La muñeca no se entera de nada. Quiero decir, que cuando se ignora absolutamente todo del juego que se presencia no se acierta en el régimen de atenciones. Ella se enfrasca en su teléfono móvil, su maquillaje y sus cositas. Y si levanta la cabeza el juego es lo último en lo que repara. Prefiere ojear de soslayo aquí y allá, comprobar si es objeto de las miradas o si alguna arruga incordia los pantalones, momento que aprovecha para acariciarse la entrepierna, de una temperatura volcánica. No repara en nada más. O deja muy poco para lo que no sea ella.
De vez en cuando se la ven reojillos hacia las piernas de los jugadores, hacia tal o cual rostro interesante, unos hombros hercúleos, ese luchador que se agacha junto a ella o vaya usted a saber. El caso es que se despreocupa del lugar del balón, ignora los juegos del marcador y aplaude si es su chico el que intenta algo, aunque sea un cabezazo. Porque a Humphries, que es muy borrico, se le nota aún más tenso cuando ella está, lo que los demás aprovechan en forma de guiños y chanzas a cada tiempo muerto. Hasta que un ademán de Avery los fulmina a todos.

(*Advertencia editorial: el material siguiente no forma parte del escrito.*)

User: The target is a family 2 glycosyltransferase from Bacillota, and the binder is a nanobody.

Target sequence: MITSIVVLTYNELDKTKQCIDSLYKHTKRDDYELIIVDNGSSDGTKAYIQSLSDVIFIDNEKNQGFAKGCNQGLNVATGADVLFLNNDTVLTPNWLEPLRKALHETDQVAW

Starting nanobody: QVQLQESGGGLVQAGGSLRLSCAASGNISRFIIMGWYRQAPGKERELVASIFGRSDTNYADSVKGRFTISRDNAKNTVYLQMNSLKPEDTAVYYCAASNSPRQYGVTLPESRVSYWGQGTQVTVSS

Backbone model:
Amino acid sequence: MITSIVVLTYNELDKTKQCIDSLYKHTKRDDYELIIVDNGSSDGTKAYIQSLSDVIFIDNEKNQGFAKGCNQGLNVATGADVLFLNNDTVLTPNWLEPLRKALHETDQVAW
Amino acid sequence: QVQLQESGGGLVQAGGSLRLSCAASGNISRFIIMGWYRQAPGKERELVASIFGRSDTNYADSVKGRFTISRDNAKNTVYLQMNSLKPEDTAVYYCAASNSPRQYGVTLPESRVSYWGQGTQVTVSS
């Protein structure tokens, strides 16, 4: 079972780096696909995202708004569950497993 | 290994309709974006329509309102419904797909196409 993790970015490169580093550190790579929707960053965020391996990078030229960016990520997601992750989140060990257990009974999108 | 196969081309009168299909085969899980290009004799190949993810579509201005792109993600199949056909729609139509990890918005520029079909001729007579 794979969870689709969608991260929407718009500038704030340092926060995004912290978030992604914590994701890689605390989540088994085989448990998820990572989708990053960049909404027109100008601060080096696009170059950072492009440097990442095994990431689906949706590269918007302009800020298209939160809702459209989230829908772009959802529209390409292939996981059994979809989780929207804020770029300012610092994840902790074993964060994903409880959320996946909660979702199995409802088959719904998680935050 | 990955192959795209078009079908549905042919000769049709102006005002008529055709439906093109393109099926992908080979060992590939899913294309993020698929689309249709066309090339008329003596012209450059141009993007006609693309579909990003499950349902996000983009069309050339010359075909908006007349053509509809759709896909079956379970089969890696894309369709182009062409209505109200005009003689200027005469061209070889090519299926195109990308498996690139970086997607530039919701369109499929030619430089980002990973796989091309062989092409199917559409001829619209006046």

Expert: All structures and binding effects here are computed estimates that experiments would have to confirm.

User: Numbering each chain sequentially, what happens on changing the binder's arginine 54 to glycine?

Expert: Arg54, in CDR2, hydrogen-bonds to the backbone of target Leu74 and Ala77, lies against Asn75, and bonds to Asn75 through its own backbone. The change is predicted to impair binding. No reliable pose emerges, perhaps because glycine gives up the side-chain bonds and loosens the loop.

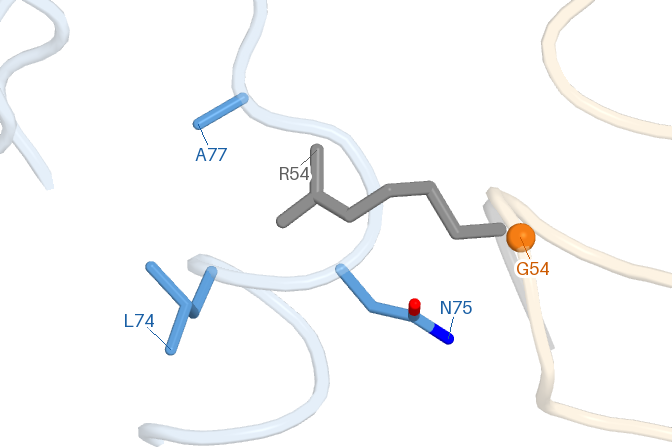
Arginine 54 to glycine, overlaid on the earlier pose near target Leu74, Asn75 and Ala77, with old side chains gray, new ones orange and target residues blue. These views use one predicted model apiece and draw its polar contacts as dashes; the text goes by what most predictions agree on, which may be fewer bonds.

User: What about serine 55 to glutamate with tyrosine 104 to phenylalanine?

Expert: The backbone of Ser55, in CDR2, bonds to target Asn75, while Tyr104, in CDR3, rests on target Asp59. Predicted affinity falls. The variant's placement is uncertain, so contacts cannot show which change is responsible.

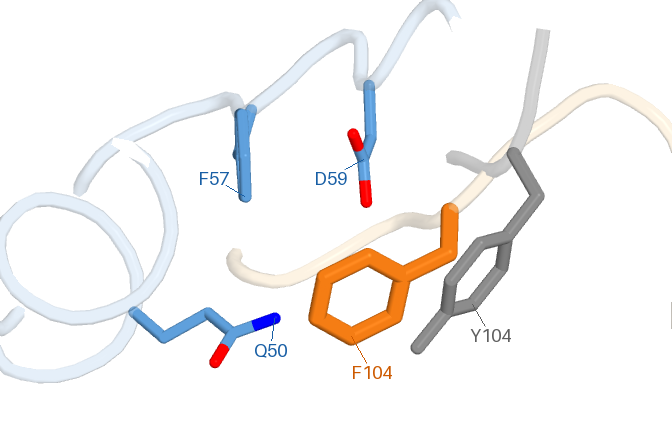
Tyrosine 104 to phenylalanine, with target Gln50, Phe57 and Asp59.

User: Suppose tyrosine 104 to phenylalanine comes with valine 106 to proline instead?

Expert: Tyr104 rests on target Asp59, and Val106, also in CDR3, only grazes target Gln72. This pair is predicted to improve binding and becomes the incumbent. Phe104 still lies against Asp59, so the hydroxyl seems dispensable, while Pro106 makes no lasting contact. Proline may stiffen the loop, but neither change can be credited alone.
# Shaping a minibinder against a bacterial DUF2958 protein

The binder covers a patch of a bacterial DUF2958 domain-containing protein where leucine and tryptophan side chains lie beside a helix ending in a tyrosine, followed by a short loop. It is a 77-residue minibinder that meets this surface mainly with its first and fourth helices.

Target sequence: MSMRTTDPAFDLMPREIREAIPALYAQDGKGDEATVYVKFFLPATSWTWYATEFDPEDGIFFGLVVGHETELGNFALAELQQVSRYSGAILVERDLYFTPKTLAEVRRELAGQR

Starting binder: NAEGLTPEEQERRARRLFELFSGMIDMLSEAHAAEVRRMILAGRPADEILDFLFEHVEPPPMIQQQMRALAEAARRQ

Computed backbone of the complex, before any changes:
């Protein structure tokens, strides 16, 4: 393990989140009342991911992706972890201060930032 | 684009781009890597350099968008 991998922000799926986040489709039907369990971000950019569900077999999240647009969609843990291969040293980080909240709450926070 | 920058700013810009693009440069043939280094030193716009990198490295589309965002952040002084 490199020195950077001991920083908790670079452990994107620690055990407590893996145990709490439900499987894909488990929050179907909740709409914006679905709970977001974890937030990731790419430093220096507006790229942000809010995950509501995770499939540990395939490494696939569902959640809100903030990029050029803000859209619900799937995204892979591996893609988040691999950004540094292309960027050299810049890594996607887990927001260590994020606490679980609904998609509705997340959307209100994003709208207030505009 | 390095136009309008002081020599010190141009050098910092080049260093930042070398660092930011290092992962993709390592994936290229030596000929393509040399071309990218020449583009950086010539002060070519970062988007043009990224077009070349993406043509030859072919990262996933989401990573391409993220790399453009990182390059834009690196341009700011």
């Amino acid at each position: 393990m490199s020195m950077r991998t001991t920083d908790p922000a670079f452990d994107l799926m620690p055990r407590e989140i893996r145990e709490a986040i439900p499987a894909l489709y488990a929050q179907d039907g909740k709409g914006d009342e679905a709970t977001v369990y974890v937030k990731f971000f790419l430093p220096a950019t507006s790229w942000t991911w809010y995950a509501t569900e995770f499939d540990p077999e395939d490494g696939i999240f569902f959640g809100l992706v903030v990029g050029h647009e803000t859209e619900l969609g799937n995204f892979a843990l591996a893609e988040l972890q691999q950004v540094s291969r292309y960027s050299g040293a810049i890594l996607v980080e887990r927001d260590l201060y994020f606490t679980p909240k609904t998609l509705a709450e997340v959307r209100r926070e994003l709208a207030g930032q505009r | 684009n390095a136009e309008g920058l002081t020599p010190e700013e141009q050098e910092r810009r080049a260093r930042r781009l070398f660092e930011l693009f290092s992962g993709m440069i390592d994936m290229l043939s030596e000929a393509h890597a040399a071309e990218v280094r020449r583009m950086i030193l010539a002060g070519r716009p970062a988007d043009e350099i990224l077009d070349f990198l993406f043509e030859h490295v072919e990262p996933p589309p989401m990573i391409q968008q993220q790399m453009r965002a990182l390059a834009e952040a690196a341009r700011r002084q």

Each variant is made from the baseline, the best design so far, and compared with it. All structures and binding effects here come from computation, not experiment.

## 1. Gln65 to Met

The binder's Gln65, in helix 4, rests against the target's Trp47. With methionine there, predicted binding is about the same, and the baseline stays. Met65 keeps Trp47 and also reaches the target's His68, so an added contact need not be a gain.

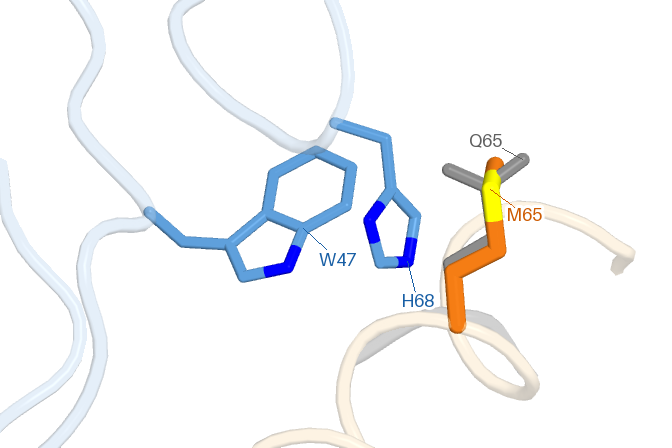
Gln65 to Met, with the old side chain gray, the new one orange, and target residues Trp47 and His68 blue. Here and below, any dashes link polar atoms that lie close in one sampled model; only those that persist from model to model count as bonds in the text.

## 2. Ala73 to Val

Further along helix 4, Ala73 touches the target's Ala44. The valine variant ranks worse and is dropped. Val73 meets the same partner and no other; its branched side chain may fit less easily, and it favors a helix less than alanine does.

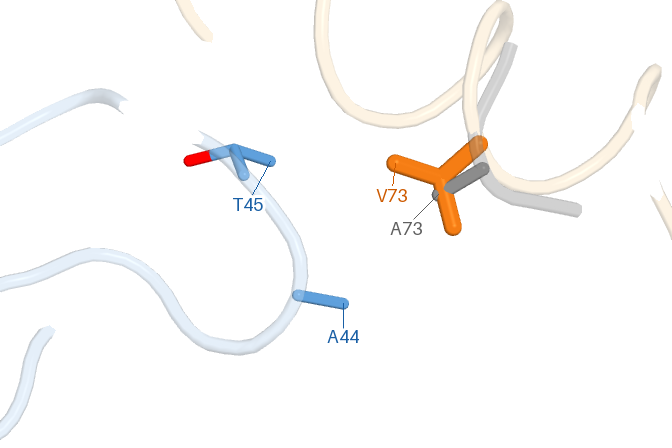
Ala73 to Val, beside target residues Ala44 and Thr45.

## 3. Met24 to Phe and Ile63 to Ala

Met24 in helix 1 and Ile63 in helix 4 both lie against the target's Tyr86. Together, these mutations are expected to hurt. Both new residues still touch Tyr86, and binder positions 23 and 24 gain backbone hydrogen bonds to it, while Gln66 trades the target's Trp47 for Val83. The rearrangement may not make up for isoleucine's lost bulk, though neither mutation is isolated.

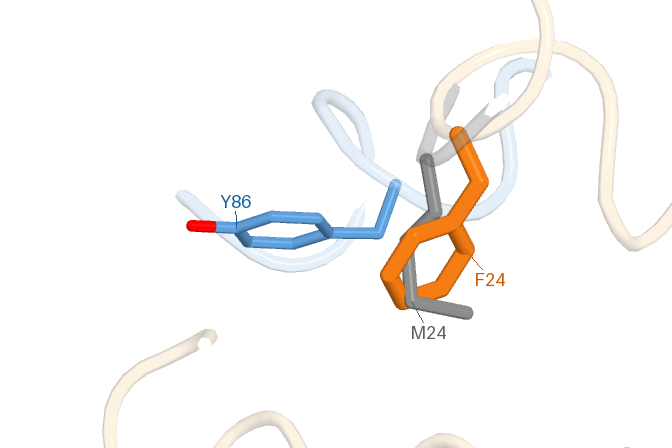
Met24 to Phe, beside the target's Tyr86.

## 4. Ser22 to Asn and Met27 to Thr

A veces ella despega la mirada del móvil y levanta la cabeza hacia el lado de pista vacío. Y tarda una eternidad en posar sus ojitos en la acción. Mantiene una expresión de belleza tonta y sonrisa alelada pase lo que pase, aunque el equipo de su mozo pierda por veinte. Toda ella es una satisfecha mueca como de gomaespuma. No así su acompañante, una rubia con cara de rata que frunce el ceño en señal de recelo cada vez que las ‘dancers’ salen a pista. Entonces escruta la espléndida desnudez de sus cuerpos con indisimulado desdén, como con infinita envidia. Kim, en cambio, se sabe observada, rodeada, deseada. Y supongo que ahí reside su victoria.